WORK REQUEST ▸
Set down each line exactly, beginning with the one that contains "The p.Arg25Phe change beside target Ala22." and continuing through the last line of the listing, and nothing else.

[Opening DATA SHOWN section]

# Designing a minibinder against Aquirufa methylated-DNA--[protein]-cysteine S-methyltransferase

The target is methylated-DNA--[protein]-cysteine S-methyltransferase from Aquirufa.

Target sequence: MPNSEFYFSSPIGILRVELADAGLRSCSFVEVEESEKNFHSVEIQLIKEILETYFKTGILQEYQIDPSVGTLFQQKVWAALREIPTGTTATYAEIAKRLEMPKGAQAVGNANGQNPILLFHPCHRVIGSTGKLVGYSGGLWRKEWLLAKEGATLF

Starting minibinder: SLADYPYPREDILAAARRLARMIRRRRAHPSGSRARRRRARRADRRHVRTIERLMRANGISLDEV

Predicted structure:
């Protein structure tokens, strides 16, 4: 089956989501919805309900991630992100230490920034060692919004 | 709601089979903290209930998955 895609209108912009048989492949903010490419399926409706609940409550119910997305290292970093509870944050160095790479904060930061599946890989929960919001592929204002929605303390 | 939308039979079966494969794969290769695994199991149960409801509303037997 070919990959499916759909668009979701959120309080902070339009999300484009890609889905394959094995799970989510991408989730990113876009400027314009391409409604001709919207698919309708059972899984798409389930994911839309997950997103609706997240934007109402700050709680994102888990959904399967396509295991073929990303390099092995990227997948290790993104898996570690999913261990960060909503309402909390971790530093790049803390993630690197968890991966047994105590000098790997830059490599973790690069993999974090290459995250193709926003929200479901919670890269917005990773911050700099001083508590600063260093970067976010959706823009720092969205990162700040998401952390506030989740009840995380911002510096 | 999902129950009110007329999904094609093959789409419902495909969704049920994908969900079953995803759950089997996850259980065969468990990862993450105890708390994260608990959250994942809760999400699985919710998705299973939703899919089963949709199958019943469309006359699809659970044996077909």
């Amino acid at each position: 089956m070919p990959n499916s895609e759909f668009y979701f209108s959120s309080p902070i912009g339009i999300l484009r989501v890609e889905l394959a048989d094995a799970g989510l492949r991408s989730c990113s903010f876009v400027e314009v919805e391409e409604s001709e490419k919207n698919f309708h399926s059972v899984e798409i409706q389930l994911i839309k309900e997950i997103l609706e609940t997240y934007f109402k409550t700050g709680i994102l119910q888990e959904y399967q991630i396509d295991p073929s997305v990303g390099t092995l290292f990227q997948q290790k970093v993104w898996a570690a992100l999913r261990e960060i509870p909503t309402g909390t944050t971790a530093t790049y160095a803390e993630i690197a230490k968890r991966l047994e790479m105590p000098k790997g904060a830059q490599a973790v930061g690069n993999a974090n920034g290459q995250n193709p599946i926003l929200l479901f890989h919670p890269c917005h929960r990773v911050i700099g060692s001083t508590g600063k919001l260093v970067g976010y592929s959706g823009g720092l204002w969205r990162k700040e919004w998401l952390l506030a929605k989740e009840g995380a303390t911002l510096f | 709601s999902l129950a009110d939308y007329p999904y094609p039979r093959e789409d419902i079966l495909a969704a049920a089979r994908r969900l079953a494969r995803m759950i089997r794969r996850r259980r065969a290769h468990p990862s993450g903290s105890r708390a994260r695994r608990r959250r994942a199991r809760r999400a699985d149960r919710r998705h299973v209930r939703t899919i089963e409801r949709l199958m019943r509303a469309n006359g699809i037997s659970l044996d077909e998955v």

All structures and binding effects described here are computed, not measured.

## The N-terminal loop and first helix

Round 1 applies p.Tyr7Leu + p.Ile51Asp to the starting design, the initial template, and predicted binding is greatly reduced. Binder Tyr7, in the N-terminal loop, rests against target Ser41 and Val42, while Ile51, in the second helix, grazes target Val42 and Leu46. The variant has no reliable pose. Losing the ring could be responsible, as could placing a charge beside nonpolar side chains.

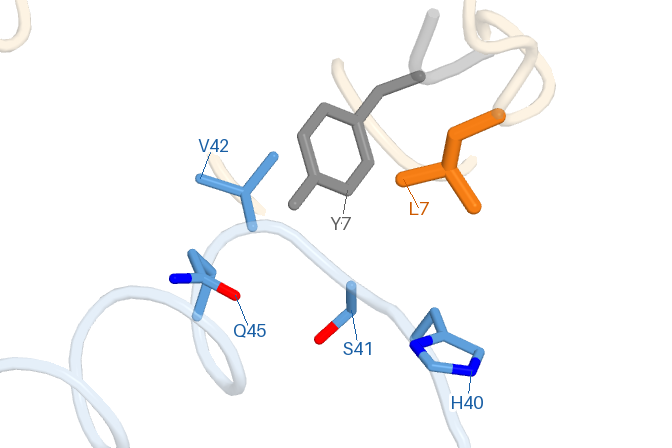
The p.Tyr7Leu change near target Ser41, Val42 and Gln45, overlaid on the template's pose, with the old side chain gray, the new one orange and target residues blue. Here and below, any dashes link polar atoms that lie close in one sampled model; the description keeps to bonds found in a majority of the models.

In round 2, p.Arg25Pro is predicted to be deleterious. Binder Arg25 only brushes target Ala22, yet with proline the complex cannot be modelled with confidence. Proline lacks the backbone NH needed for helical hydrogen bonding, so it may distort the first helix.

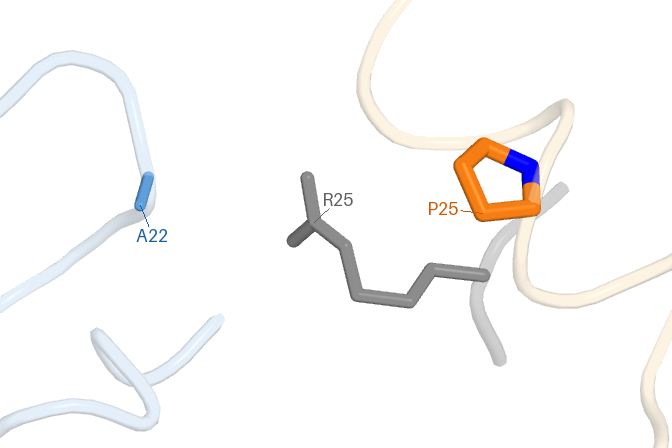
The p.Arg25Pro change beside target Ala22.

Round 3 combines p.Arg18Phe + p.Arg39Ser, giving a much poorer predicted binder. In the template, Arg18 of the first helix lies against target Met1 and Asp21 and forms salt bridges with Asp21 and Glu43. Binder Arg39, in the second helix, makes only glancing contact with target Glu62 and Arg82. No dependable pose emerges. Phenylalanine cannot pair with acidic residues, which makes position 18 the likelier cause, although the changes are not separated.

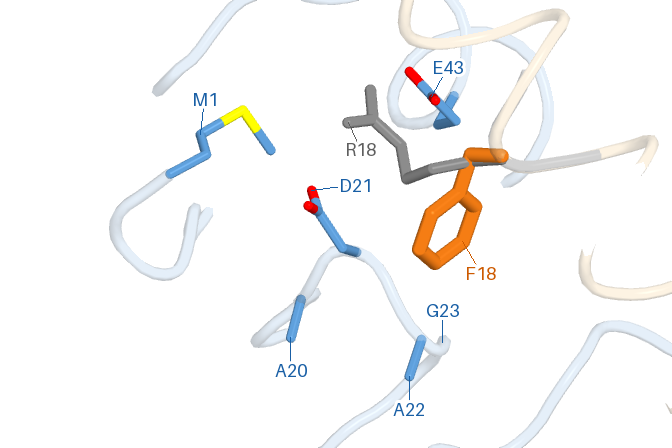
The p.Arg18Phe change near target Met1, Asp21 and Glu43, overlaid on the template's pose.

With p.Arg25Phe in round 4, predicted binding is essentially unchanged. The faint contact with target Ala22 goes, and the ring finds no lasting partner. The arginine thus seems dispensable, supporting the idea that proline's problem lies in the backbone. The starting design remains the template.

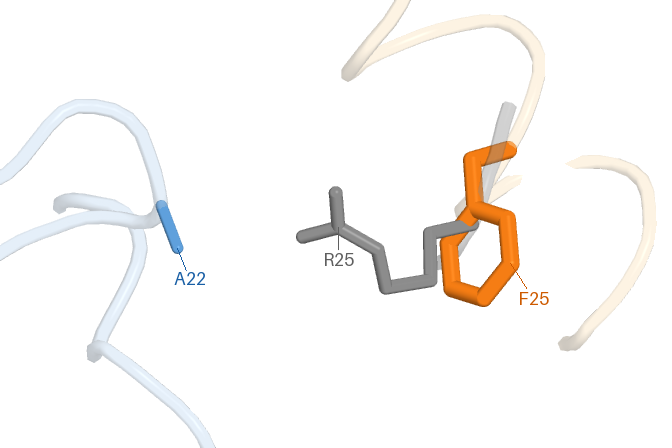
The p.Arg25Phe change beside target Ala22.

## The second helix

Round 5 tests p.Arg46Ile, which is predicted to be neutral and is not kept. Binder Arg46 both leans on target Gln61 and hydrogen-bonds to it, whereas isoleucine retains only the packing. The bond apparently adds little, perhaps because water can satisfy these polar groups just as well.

[Closing DATA SHOWN section]

SOLUTION BELOW ▸
The p.Arg25Phe change beside target Ala22.

## The second helix

Round 5 tests p.Arg46Ile, which is predicted to be neutral and is not kept. Binder Arg46 both leans on target Gln61 and hydrogen-bonds to it, whereas isoleucine retains only the packing. The bond apparently adds little, perhaps because water can satisfy these polar groups just as well.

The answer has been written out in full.